Just because they’re different doesn’t mean that one is better than the other. And with the restructuring that’s going on in Japan, the corporate-governance environment [there] is changing significantly. In some respects, it’s stricter…. For example, we were one of the first companies in Japan to align management’s and shareholders’ interests by issuing stock options. And the rules on how you can issue stock options — who can get them, what kind of approval is required, when they are issued — are a lot less flexible than in the U.S. The shareholders actually have to approve the individuals receiving the stock options.

From a finance standpoint, what was the major difference between Nihon and IR?

The capital structure in Japan’s semiconductor industry is significantly different from that in the U.S. Japanese companies are heavily leveraged — 70 to 80 percent of debt is short term — and they’re very comfortable with that.

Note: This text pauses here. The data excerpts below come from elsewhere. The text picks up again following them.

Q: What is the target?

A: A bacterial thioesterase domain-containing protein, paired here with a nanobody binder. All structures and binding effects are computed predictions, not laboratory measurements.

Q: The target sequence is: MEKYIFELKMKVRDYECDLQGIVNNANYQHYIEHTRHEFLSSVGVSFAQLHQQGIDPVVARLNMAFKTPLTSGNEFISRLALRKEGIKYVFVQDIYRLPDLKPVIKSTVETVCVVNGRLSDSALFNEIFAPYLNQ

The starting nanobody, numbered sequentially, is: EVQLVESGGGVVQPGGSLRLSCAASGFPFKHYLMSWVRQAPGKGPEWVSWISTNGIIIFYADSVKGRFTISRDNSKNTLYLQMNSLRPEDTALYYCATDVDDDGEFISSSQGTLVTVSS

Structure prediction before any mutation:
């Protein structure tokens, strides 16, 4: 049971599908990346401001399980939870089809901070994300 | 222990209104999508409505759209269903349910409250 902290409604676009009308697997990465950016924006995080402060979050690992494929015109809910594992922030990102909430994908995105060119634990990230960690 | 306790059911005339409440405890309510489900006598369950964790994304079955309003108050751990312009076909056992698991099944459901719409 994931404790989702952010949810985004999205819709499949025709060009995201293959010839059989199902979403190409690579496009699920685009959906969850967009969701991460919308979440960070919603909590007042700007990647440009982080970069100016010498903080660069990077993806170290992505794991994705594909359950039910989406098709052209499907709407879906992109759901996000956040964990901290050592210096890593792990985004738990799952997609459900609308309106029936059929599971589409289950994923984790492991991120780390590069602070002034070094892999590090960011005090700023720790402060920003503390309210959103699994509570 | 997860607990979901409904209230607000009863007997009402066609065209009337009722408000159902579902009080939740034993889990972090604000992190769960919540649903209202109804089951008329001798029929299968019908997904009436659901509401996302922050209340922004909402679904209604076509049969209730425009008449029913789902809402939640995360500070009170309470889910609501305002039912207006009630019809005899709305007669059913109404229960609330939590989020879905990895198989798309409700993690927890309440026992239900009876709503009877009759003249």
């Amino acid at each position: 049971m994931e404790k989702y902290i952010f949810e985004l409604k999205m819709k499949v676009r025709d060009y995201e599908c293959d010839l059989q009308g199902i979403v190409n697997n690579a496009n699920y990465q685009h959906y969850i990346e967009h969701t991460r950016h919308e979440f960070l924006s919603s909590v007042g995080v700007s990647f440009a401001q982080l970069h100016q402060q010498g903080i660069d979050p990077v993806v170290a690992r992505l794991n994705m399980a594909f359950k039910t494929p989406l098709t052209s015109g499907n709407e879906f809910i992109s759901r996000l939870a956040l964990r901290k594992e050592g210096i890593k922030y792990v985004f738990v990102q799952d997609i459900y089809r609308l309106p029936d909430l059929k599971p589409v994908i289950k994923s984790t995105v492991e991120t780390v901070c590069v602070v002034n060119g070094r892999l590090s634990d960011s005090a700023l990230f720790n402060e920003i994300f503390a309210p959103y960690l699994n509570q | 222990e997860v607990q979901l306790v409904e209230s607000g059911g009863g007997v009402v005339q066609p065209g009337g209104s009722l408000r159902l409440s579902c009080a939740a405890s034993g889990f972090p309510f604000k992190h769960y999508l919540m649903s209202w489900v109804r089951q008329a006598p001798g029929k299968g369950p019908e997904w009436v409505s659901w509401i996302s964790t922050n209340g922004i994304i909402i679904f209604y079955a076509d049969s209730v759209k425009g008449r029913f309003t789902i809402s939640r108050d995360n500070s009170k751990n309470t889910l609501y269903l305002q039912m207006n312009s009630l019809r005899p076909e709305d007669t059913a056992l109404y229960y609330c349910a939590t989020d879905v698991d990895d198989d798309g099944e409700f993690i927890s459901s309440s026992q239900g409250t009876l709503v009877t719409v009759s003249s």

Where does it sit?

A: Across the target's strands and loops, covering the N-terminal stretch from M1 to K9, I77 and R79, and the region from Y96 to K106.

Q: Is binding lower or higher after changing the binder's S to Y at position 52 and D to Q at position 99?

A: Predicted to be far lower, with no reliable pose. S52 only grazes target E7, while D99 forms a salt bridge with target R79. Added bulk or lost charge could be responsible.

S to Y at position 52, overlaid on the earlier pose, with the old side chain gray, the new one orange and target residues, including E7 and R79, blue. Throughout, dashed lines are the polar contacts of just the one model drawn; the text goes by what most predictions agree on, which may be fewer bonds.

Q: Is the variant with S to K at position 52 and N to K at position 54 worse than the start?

U.S. semiconductor companies, on the other hand, are much more equity financed because you have cycles in the industry in which you must have access to capital. In Japan, the banks are the primary source of capital, so if there was a [sizable] downturn, you could rely on them to finance you, whereas a U.S. bank might pull back…. Still, when I resigned [from Nihon] in June, about 75 percent of its debt was long term as opposed to 10 or 15 percent before.

Were there any negative aspects to your experience in Japan?

Besides a loss of hair and a gain of 20 pounds? Seriously, from a Nihon shareholder’s standpoint it was [a] positive [thing]. When we announced our restructuring plan, the stock was at 80 yen. It peaked at 1,400 yen. From IR’s standpoint, we increased our presence and visibility in Japan. And our shareholders benefited because we’ve derived real business benefits from that presence.